EXERCISE: Leaving every picture out, repeat all of the entries below exactly.

[Extracted data entries]
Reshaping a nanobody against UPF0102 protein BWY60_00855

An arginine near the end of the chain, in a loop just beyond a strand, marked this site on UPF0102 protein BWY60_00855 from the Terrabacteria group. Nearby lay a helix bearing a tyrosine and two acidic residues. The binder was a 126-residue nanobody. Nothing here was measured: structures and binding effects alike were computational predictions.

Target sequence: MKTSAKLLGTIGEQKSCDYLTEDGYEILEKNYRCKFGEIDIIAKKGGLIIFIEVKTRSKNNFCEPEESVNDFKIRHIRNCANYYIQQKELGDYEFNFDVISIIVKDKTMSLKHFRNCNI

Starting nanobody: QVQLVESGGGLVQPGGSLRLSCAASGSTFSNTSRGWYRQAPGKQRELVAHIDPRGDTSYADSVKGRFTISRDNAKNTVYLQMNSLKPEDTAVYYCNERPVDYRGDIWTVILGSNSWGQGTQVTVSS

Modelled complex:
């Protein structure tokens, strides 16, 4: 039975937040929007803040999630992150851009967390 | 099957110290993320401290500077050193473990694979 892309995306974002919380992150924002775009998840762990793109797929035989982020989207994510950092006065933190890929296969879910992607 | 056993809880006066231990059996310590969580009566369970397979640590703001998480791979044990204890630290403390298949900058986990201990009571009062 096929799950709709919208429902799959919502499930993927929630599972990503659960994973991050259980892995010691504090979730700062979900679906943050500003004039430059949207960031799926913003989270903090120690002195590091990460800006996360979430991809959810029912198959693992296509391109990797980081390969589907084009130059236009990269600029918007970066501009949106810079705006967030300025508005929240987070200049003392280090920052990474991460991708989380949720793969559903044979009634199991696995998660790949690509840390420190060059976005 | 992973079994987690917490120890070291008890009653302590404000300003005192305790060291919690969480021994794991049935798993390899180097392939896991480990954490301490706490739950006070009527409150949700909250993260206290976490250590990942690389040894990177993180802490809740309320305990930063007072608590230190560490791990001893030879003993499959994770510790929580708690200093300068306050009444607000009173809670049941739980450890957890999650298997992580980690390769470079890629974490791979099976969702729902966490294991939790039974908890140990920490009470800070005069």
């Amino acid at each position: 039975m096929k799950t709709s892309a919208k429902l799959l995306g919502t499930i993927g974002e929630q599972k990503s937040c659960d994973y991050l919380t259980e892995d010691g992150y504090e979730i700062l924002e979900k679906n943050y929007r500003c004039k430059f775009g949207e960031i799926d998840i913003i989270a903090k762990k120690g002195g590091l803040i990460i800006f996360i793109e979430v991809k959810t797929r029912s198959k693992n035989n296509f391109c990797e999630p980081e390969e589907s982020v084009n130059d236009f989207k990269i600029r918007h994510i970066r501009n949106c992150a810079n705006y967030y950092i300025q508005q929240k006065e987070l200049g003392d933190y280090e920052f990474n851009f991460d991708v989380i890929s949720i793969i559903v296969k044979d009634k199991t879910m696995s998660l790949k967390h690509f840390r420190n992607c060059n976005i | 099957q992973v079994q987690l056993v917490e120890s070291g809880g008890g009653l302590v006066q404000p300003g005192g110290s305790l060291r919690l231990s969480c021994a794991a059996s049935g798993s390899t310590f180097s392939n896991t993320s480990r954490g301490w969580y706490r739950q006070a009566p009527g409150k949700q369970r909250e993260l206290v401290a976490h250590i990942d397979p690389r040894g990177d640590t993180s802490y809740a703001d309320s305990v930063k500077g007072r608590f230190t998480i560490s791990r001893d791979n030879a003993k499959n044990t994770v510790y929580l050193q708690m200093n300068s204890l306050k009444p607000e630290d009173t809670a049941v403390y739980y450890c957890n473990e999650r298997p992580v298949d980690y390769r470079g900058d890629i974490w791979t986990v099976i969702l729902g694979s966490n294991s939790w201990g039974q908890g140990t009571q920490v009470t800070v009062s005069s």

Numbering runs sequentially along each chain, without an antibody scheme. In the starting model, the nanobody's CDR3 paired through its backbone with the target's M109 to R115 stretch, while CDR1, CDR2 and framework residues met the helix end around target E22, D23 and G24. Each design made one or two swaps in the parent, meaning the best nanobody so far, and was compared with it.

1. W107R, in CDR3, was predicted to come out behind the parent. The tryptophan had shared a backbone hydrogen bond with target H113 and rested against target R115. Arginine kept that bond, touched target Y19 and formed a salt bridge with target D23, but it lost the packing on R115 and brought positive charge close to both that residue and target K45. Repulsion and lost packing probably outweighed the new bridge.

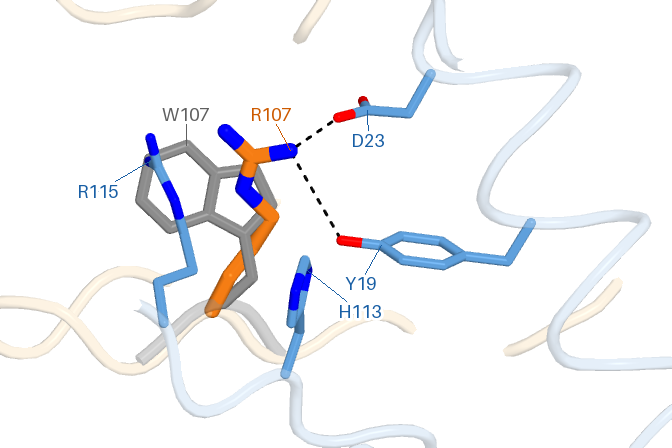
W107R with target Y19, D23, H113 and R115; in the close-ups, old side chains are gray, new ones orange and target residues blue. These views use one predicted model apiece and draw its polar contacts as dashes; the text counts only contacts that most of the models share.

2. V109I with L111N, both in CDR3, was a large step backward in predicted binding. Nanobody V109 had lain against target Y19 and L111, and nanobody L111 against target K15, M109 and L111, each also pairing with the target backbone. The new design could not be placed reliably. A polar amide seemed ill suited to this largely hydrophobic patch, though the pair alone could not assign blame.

ANSWER TO THIS PROBLEM:
Reshaping a nanobody against UPF0102 protein BWY60_00855

An arginine near the end of the chain, in a loop just beyond a strand, marked this site on UPF0102 protein BWY60_00855 from the Terrabacteria group. Nearby lay a helix bearing a tyrosine and two acidic residues. The binder was a 126-residue nanobody. Nothing here was measured: structures and binding effects alike were computational predictions.

Target sequence: MKTSAKLLGTIGEQKSCDYLTEDGYEILEKNYRCKFGEIDIIAKKGGLIIFIEVKTRSKNNFCEPEESVNDFKIRHIRNCANYYIQQKELGDYEFNFDVISIIVKDKTMSLKHFRNCNI

Starting nanobody: QVQLVESGGGLVQPGGSLRLSCAASGSTFSNTSRGWYRQAPGKQRELVAHIDPRGDTSYADSVKGRFTISRDNAKNTVYLQMNSLKPEDTAVYYCNERPVDYRGDIWTVILGSNSWGQGTQVTVSS

Modelled complex:
């Protein structure tokens, strides 16, 4: 039975937040929007803040999630992150851009967390 | 099957110290993320401290500077050193473990694979 892309995306974002919380992150924002775009998840762990793109797929035989982020989207994510950092006065933190890929296969879910992607 | 056993809880006066231990059996310590969580009566369970397979640590703001998480791979044990204890630290403390298949900058986990201990009571009062 096929799950709709919208429902799959919502499930993927929630599972990503659960994973991050259980892995010691504090979730700062979900679906943050500003004039430059949207960031799926913003989270903090120690002195590091990460800006996360979430991809959810029912198959693992296509391109990797980081390969589907084009130059236009990269600029918007970066501009949106810079705006967030300025508005929240987070200049003392280090920052990474991460991708989380949720793969559903044979009634199991696995998660790949690509840390420190060059976005 | 992973079994987690917490120890070291008890009653302590404000300003005192305790060291919690969480021994794991049935798993390899180097392939896991480990954490301490706490739950006070009527409150949700909250993260206290976490250590990942690389040894990177993180802490809740309320305990930063007072608590230190560490791990001893030879003993499959994770510790929580708690200093300068306050009444607000009173809670049941739980450890957890999650298997992580980690390769470079890629974490791979099976969702729902966490294991939790039974908890140990920490009470800070005069």
């Amino acid at each position: 039975m096929k799950t709709s892309a919208k429902l799959l995306g919502t499930i993927g974002e929630q599972k990503s937040c659960d994973y991050l919380t259980e892995d010691g992150y504090e979730i700062l924002e979900k679906n943050y929007r500003c004039k430059f775009g949207e960031i799926d998840i913003i989270a903090k762990k120690g002195g590091l803040i990460i800006f996360i793109e979430v991809k959810t797929r029912s198959k693992n035989n296509f391109c990797e999630p980081e390969e589907s982020v084009n130059d236009f989207k990269i600029r918007h994510i970066r501009n949106c992150a810079n705006y967030y950092i300025q508005q929240k006065e987070l200049g003392d933190y280090e920052f990474n851009f991460d991708v989380i890929s949720i793969i559903v296969k044979d009634k199991t879910m696995s998660l790949k967390h690509f840390r420190n992607c060059n976005i | 099957q992973v079994q987690l056993v917490e120890s070291g809880g008890g009653l302590v006066q404000p300003g005192g110290s305790l060291r919690l231990s969480c021994a794991a059996s049935g798993s390899t310590f180097s392939n896991t993320s480990r954490g301490w969580y706490r739950q006070a009566p009527g409150k949700q369970r909250e993260l206290v401290a976490h250590i990942d397979p690389r040894g990177d640590t993180s802490y809740a703001d309320s305990v930063k500077g007072r608590f230190t998480i560490s791990r001893d791979n030879a003993k499959n044990t994770v510790y929580l050193q708690m200093n300068s204890l306050k009444p607000e630290d009173t809670a049941v403390y739980y450890c957890n473990e999650r298997p992580v298949d980690y390769r470079g900058d890629i974490w791979t986990v099976i969702l729902g694979s966490n294991s939790w201990g039974q908890g140990t009571q920490v009470t800070v009062s005069s």

Numbering runs sequentially along each chain, without an antibody scheme. In the starting model, the nanobody's CDR3 paired through its backbone with the target's M109 to R115 stretch, while CDR1, CDR2 and framework residues met the helix end around target E22, D23 and G24. Each design made one or two swaps in the parent, meaning the best nanobody so far, and was compared with it.

1. W107R, in CDR3, was predicted to come out behind the parent. The tryptophan had shared a backbone hydrogen bond with target H113 and rested against target R115. Arginine kept that bond, touched target Y19 and formed a salt bridge with target D23, but it lost the packing on R115 and brought positive charge close to both that residue and target K45. Repulsion and lost packing probably outweighed the new bridge.

W107R with target Y19, D23, H113 and R115; in the close-ups, old side chains are gray, new ones orange and target residues blue. These views use one predicted model apiece and draw its polar contacts as dashes; the text counts only contacts that most of the models share.

2. V109I with L111N, both in CDR3, was a large step backward in predicted binding. Nanobody V109 had lain against target Y19 and L111, and nanobody L111 against target K15, M109 and L111, each also pairing with the target backbone. The new design could not be placed reliably. A polar amide seemed ill suited to this largely hydrophobic patch, though the pair alone could not assign blame.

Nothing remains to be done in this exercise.